The insulin-like growth factor (IGF)-binding proteins (IGFBPs) from adult human serum, amniotic fluid, and cerebrospinal fluid were analyzed by a modified two-dimensional gel electrophoresis followed by Western ligand blotting. The samples were subjected to immobilized pH gradient isoelectric focusing in the first dimension, followed by nondenaturing SDS-PAGE in the second dimension and autoradiography after ligand blotting with [125I]IGF-I or [125I]IGF-II. The identity of the binding proteins was confirmed by immunoblotting and immunoprecipitation with specific antibodies. Using this method, all six human high affinity IGFBPs could be clearly separated from each other according to their molecular mass and isoelectric points (pI).

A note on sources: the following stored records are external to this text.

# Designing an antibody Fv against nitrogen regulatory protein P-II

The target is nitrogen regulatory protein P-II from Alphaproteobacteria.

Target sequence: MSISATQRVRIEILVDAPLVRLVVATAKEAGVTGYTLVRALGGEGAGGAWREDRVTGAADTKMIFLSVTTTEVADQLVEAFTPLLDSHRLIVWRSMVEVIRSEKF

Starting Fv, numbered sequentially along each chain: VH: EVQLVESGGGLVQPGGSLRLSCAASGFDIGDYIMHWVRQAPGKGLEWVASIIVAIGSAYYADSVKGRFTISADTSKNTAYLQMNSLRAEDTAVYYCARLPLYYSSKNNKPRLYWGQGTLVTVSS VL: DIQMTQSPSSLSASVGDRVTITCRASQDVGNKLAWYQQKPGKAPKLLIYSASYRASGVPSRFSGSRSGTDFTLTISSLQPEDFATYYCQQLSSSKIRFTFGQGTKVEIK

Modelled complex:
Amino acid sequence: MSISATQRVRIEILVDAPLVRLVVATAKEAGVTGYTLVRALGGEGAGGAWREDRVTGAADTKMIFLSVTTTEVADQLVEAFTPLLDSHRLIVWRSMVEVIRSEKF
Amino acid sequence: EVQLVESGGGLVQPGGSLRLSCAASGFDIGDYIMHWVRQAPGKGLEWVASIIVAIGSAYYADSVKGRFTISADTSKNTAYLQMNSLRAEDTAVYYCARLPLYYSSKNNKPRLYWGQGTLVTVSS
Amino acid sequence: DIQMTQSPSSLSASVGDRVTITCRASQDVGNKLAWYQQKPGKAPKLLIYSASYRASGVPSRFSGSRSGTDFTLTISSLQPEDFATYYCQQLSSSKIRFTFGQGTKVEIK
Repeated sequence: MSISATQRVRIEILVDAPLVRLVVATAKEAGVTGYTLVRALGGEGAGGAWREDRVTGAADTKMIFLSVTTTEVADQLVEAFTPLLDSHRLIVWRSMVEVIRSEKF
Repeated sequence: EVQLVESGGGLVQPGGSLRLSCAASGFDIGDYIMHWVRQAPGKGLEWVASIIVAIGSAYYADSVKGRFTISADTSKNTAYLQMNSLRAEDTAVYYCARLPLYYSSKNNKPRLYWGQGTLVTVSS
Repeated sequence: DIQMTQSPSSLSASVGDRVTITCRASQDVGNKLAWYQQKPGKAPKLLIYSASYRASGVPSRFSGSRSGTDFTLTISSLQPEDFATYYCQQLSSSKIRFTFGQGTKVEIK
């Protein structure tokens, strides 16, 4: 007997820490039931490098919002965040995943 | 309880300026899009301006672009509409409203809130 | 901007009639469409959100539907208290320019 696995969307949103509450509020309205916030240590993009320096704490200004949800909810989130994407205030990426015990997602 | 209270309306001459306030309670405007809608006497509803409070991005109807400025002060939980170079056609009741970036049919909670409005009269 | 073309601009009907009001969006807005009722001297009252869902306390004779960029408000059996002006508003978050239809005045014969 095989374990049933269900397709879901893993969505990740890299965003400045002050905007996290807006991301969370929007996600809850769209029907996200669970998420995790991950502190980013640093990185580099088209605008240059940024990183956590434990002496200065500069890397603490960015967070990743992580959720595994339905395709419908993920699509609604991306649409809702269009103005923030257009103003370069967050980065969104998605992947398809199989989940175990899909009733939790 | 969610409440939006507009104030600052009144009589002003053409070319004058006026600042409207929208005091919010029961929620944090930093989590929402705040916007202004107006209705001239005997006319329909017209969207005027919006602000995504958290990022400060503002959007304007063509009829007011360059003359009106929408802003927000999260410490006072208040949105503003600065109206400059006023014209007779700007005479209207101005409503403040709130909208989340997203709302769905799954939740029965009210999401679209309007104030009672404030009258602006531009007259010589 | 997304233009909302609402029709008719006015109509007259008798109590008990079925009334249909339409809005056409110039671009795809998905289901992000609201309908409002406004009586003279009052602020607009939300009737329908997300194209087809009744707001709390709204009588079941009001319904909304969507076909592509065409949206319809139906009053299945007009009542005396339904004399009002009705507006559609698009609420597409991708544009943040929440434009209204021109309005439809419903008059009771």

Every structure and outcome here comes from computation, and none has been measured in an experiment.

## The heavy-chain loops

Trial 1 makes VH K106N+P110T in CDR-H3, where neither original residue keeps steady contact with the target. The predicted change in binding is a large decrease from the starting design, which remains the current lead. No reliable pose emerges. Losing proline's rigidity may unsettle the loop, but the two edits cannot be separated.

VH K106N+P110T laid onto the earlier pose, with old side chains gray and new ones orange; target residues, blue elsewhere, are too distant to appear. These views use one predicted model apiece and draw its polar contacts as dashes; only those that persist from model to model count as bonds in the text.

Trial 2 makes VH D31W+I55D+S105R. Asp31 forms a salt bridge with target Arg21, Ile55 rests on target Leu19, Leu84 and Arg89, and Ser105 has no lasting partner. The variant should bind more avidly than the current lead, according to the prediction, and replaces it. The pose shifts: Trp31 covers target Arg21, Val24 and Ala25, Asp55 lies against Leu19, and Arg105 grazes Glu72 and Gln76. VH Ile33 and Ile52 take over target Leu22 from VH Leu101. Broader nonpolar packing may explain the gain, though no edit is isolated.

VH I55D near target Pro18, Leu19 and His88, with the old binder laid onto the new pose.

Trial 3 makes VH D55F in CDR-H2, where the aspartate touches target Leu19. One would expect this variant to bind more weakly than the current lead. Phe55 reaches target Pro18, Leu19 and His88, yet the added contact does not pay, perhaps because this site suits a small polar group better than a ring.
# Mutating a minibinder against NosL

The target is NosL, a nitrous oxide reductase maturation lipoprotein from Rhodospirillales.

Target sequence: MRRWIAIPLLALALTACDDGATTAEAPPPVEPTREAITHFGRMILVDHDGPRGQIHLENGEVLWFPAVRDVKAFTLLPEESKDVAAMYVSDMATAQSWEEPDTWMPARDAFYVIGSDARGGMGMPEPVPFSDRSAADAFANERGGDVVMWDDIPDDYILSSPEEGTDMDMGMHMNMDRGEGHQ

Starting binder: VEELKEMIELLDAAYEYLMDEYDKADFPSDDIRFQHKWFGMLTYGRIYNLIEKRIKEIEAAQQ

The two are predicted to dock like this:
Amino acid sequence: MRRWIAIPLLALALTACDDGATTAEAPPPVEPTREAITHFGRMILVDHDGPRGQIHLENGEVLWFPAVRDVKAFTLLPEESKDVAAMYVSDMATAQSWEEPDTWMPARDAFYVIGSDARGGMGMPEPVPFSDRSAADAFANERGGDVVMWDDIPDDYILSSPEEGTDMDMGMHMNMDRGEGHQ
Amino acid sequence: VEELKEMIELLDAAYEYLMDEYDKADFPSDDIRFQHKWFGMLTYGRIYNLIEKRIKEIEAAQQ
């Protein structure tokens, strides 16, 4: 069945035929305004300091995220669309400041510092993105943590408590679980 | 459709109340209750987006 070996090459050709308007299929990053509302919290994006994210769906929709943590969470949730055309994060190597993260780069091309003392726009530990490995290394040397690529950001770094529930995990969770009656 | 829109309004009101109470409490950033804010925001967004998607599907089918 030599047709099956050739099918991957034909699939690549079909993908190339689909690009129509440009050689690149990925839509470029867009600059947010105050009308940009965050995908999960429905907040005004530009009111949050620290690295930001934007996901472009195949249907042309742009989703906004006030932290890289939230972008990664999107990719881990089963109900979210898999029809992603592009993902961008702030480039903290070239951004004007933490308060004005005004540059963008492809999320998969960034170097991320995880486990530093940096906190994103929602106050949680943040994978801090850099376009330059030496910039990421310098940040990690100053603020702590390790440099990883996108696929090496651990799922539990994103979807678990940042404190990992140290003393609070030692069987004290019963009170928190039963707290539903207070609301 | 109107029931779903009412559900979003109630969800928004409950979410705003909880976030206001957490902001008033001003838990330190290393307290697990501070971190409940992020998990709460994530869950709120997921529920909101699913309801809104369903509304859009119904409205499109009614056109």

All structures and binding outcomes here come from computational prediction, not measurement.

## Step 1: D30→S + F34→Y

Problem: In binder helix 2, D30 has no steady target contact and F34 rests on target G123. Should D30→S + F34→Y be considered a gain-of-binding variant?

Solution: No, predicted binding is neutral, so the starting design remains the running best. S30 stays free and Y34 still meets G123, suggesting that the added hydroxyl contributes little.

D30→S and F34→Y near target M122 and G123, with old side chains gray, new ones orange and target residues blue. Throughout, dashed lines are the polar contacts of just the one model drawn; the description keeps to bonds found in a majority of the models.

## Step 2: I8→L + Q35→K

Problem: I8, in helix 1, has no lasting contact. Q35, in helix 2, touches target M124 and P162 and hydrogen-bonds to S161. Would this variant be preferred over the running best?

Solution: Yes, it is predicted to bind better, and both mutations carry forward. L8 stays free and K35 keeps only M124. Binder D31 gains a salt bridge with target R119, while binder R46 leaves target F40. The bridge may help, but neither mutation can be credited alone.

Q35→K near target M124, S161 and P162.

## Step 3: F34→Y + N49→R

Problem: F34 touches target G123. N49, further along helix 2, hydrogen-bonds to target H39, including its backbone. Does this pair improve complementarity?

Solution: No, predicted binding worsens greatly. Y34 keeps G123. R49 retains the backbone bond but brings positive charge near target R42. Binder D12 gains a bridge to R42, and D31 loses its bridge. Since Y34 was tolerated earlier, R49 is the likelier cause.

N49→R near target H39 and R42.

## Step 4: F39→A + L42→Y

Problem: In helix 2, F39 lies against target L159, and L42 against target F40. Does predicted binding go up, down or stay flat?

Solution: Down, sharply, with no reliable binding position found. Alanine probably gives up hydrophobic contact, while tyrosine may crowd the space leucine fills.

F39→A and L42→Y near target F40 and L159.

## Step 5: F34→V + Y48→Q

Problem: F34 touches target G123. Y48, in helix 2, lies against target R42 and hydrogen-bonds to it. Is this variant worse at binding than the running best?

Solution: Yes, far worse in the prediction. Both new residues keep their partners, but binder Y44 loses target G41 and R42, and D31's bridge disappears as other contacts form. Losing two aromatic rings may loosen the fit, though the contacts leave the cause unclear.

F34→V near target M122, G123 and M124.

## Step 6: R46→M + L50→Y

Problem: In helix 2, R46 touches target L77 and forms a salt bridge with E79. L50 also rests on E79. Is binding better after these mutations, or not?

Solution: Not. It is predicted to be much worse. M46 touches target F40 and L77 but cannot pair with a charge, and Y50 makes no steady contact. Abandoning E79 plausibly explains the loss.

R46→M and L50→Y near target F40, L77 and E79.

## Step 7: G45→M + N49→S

All IGFBPs exhibited a variety of specific pI isoforms, which presumably represent posttranslational modifications. In adult human serum, glycosylated IGFBP-3 is found as a broad band of spots with molecular masses of 41 and 45 kDa and a pI in the range of 4.8-8.2. The two IGFBP-3 bands could be reduced to a single 36-kDa band after deglycosylation (pI 6-9). Furthermore, the specific spots for IGFBP-2 (33 kDa; pI 6.2-7.1) and deglycosylated IGFBP-4 (24 kDa; pI 6.3, 6.5, and 6.8) were found with their expected molecular masses. Additionally, the diffuse bands around 30 kDa, found in one-dimensional Western ligand blotting, could be clearly separated into distinct groups of specific spots representing IGFBP-1 (30 kDa; pI 4.0-4.8), IGFBP-6 (30 kDa; pI 4.8-5.8), glycosylated IGFBP-4 (29 kDa; pI 6.1 and 6.3), and IGFBP-5 (30/31 kDa; pI 6.4-8). As expected, IGFBP-6 was visible only when IGF-II was used as radioligand. In conclusion, two-dimensional gel electrophoresis followed by Western ligand blotting allows identification of all six high affinity IGFBPs with their isoforms on the basis of their characteristic molecular masses and pI, especially in the range of 30 kDa. This technique can be rapidly performed with small amounts of complex biological fluids and is a powerful tool for the detection and analysis of posttranslational modifications of IGFBPs.